Under one roof – vehicle architecture and SitaWare


Modern armoured vehicles are becoming increasingly complex platforms, as an ever-growing number of sensors, effectors, communications systems, and more are being added. But how to make the most efficient use of them, and ensure they all work together?

Underpinning modern armoured vehicle design is a common principle, referred to as a generic vehicle architecture (GVA). The overarching aim of a GVA is to help deliver common standards, ease system integration, and reduce risks and costs, while also ensuring that future upgrades can be undertaken easily. This helps end-users avoid vendor lock-in, as well as migrating new and legacy subsystems to support cross-fleet interoperability.

Work on a formalised GVA standard began in the United Kingdom and has continued over the past 20-30 years to develop a baseline GVA standard, with NATO also developing a standard, NATO GVA (NGVA), and Australia also creating their own standard (AS-GVA). Early efforts at delivering this standard focused on the power and electrical systems within a vehicle, before evolving to include data systems and subsystem integration.

GVA now promotes the idea that data is to be in the centre, and systems and applications can be both consumers and providers of data. The design seeks to lay the foundation to avoid direct system-to-system, system-to-sensor integrations by describing a common approach based on data, use cases/workflows, and using the same technology for exchanging data.

“Under earlier vehicle design and subsystem integration practices, systems sometimes each required their own sensor for essentially the same data, which also meant duplicated integration into the overall vehicle architecture,” Christoph Pauls, Business Product Manager at Systematic, said. “Under the concept of GVA, this could be simplified. For example, a vehicle may have had multiple GPS receivers to provide the position to the radios, battle management system, inertial navigation system, remote controlled weapons stations, and so on. Under GVA principles only one GPS receiver system is needed, and its data is easily shared out to each subsystem through a common software data bus.”

This means that there is a reduction in cabling and external antennas, as well as reduced power consumption to support these common subsystems. This can support positive changes in other areas such as reductions in overall vehicle weight, added space availability for extra loads, increased protection, or improved ergonomics for passengers. Other benefits can include easier maintenance and a reduced number of components that can break and potentially undermine vehicle availability.

Source: NATO Standard AEP-4754 NATO Generic Vehicle Architecture (NGVA) For Land Systems

Data communication under GVA

Data exchange is governed through the Land Data Model, allowing for specified information to be transferred over standardised interfaces such as ethernet cables. Enabling an open systems architecture allows for “interoperability by design,” which can mean both within the vehicle’s own subsystems, as well as in sharing data with other vehicles and units.

SitaWare Frontline, the battle management system (BMS) designed for mounted commanders, has been designed from the outset as a modular and extendable system to allow for easy integration with various radios, sensors, and vehicle and weapons stations. A public API and software development kit also allows original equipment manufacturers to smooth the integration journey, and supports customer choice in vehicle subsystems and equipment, while futureproofing SitaWare Frontline equipped vehicles.
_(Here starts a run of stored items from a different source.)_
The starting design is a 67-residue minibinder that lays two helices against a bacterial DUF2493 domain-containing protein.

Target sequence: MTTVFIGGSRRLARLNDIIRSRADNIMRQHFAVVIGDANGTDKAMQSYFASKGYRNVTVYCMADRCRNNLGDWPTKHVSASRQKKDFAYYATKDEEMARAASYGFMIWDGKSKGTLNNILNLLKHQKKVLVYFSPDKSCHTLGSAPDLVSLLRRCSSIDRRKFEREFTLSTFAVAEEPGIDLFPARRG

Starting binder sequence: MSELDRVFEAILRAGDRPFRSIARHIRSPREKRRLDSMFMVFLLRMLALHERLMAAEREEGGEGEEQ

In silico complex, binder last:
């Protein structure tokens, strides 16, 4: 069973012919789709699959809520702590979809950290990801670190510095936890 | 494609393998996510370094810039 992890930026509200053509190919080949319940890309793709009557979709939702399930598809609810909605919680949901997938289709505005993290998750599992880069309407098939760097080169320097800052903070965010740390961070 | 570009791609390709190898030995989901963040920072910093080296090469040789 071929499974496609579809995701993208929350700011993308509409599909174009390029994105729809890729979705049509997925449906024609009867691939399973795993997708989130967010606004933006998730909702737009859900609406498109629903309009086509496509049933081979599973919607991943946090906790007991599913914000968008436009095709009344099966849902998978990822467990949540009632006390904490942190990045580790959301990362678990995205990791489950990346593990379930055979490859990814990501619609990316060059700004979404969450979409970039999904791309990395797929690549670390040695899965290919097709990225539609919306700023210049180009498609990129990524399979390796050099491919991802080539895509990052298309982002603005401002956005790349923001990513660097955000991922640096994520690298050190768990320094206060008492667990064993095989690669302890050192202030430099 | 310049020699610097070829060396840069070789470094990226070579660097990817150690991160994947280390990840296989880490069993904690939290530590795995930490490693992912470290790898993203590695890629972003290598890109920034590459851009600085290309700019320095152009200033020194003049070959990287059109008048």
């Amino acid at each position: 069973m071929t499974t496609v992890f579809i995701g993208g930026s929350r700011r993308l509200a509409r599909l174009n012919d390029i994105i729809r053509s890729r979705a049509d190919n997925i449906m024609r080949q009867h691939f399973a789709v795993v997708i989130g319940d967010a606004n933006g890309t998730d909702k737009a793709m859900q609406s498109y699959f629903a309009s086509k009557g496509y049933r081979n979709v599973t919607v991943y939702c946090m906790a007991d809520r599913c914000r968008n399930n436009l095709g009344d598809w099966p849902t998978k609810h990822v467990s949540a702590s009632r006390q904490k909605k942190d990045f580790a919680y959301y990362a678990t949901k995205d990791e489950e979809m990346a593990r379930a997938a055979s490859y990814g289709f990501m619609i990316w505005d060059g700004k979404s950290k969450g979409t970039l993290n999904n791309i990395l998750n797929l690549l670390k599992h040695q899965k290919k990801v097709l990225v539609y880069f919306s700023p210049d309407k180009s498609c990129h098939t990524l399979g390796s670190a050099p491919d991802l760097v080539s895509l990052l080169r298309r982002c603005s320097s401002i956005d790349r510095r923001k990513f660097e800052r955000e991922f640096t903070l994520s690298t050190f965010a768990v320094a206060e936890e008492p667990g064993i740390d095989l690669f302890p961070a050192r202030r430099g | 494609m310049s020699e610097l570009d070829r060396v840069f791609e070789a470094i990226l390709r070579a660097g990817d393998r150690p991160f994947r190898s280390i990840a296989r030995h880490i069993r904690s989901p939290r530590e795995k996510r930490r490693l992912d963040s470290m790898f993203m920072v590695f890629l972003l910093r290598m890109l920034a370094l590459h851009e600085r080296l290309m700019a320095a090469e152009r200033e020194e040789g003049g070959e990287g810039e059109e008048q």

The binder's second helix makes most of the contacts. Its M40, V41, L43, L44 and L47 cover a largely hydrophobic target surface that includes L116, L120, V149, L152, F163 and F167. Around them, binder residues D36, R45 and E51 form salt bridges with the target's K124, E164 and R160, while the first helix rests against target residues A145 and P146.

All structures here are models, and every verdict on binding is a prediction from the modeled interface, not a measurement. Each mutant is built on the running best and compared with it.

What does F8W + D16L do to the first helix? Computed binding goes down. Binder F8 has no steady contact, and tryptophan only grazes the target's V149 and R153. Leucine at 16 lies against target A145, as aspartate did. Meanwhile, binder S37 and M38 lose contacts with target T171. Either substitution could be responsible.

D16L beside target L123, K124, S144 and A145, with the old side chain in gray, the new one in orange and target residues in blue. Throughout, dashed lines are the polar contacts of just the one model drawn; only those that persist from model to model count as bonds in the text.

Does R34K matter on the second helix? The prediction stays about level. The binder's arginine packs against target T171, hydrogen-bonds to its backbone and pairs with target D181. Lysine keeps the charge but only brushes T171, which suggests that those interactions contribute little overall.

SitaWare Tactical Communication acts as the core backbone underpinning the integration between the BMS, radio systems, and vehicle, weapon, and sensor interfaces. Integrations with external sensors and systems can be saved and reused on other GVA-compliant vehicles, thereby reducing the costs of redevelopment on vehicles developed to the same GVA standard.

Upgrade and update cycles

The process of upgrading and updating the technology within a military vehicle is made even more complicated by the different timeframes for technology refreshes, Pauls said.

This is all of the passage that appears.